START Record set

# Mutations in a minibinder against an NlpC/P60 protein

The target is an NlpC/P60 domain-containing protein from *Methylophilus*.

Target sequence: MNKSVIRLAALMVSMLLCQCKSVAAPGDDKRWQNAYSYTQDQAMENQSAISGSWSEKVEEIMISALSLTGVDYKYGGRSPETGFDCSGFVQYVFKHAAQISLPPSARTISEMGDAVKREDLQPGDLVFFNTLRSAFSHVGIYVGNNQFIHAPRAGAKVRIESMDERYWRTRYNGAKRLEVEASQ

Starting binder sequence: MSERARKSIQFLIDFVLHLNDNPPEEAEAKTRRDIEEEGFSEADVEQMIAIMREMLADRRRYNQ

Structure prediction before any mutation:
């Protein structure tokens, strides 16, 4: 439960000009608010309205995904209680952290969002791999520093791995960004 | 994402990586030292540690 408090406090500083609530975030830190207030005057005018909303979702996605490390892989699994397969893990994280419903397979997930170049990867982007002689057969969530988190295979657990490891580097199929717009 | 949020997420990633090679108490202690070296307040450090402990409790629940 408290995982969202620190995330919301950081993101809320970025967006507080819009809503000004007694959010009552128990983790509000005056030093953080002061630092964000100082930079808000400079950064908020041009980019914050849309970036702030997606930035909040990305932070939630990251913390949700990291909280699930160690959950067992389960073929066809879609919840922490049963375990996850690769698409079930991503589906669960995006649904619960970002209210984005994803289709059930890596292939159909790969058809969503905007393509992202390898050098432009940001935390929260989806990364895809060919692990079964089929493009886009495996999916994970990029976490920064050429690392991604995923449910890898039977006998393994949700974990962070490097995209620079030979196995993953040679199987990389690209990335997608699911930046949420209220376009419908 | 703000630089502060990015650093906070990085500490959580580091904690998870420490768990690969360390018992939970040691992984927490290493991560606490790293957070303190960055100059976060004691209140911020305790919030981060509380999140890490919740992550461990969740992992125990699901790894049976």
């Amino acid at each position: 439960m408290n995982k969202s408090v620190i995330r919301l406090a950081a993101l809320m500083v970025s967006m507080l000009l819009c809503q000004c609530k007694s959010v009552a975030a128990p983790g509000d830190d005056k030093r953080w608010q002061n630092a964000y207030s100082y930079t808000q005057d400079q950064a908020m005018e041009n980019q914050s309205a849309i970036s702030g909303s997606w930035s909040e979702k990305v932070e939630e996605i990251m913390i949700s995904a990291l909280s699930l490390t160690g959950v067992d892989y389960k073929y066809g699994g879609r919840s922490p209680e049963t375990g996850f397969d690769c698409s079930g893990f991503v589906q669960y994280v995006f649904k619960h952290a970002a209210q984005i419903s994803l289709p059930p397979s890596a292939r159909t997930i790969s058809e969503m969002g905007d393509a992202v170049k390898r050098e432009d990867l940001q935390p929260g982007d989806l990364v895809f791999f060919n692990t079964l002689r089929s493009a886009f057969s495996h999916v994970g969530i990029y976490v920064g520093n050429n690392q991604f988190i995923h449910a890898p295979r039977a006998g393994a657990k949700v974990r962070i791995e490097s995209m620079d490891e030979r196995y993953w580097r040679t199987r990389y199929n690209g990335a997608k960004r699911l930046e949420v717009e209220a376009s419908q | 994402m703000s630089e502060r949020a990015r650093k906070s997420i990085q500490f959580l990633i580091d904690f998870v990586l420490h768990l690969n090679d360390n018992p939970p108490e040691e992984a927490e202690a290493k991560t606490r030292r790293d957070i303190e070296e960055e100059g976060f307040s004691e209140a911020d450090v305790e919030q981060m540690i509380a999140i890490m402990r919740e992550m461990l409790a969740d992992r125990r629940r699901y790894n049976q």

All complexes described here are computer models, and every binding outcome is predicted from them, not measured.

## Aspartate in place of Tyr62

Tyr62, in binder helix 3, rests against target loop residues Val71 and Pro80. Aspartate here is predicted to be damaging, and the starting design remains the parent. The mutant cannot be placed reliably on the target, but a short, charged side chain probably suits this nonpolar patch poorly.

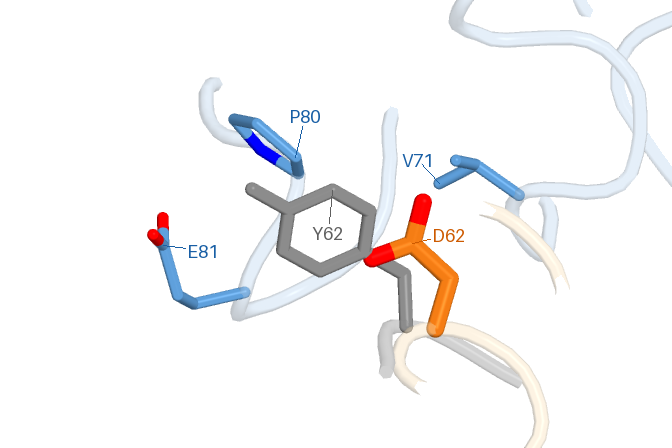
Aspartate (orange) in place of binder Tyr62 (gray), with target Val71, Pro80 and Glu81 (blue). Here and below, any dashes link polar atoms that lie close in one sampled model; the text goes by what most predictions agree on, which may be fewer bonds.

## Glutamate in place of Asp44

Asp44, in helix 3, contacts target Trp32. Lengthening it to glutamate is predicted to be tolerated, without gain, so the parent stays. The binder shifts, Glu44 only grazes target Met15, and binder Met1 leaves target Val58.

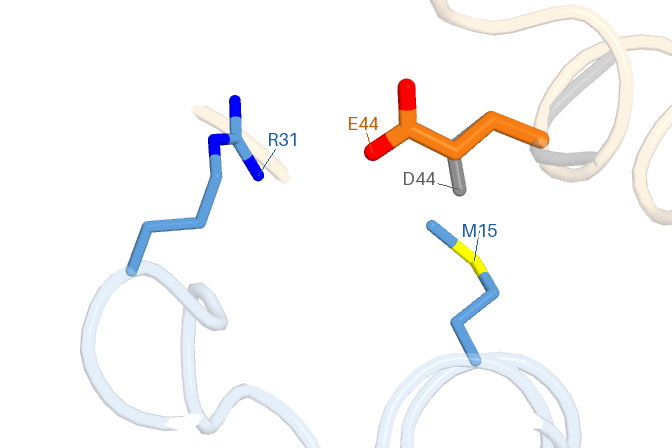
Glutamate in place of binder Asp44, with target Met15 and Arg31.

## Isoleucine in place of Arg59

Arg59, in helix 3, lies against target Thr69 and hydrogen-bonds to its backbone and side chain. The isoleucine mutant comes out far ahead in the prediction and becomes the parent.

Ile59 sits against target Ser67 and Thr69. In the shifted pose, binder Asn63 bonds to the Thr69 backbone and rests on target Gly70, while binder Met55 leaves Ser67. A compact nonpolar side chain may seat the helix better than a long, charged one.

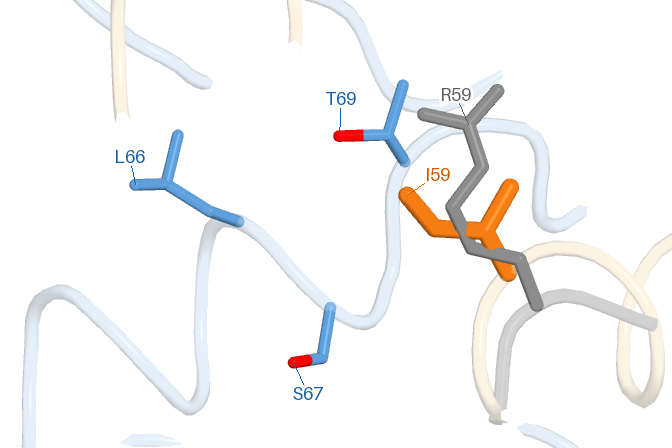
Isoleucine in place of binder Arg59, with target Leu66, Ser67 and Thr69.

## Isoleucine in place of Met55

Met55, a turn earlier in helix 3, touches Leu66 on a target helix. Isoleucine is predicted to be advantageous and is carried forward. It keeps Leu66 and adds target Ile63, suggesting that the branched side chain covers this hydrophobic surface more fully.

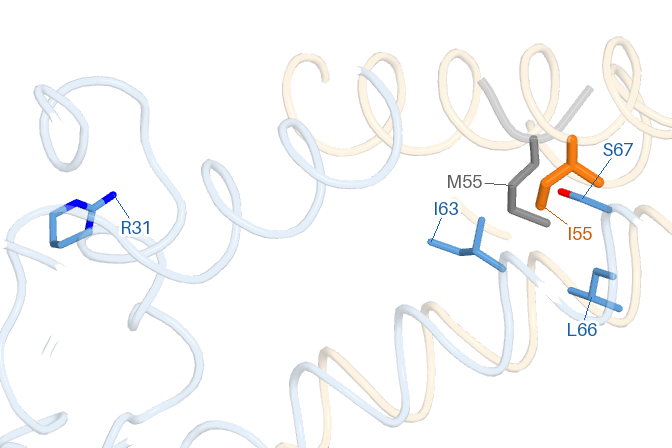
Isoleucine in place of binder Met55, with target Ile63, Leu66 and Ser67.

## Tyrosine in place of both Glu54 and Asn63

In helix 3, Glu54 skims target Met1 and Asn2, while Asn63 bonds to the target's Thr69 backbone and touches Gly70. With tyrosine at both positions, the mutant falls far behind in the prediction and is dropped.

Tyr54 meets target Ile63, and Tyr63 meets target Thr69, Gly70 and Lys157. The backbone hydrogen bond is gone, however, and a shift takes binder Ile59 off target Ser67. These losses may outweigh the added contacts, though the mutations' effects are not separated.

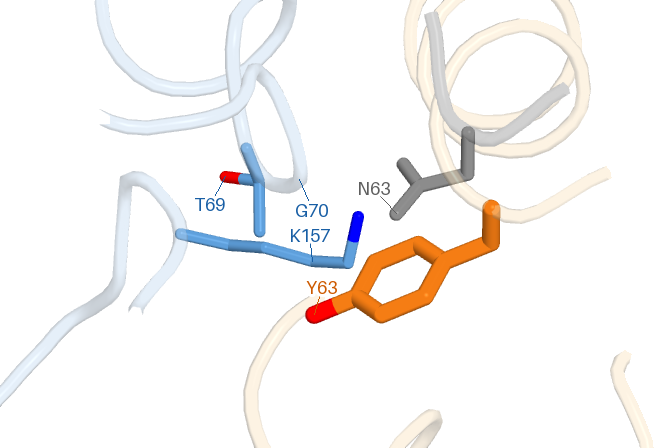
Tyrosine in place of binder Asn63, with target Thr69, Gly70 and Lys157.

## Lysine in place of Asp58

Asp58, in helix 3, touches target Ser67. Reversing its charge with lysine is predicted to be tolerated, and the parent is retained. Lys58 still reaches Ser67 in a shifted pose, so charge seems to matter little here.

END Record set

Only lines with the word "tolerated" belong in the answer; copy each of them from the material above.

== Written response ==
Asp44, in helix 3, contacts target Trp32. Lengthening it to glutamate is predicted to be tolerated, without gain, so the parent stays. The binder shifts, Glu44 only grazes target Met15, and binder Met1 leaves target Val58.
Asp58, in helix 3, touches target Ser67. Reversing its charge with lysine is predicted to be tolerated, and the parent is retained. Lys58 still reaches Ser67 in a shifted pose, so charge seems to matter little here.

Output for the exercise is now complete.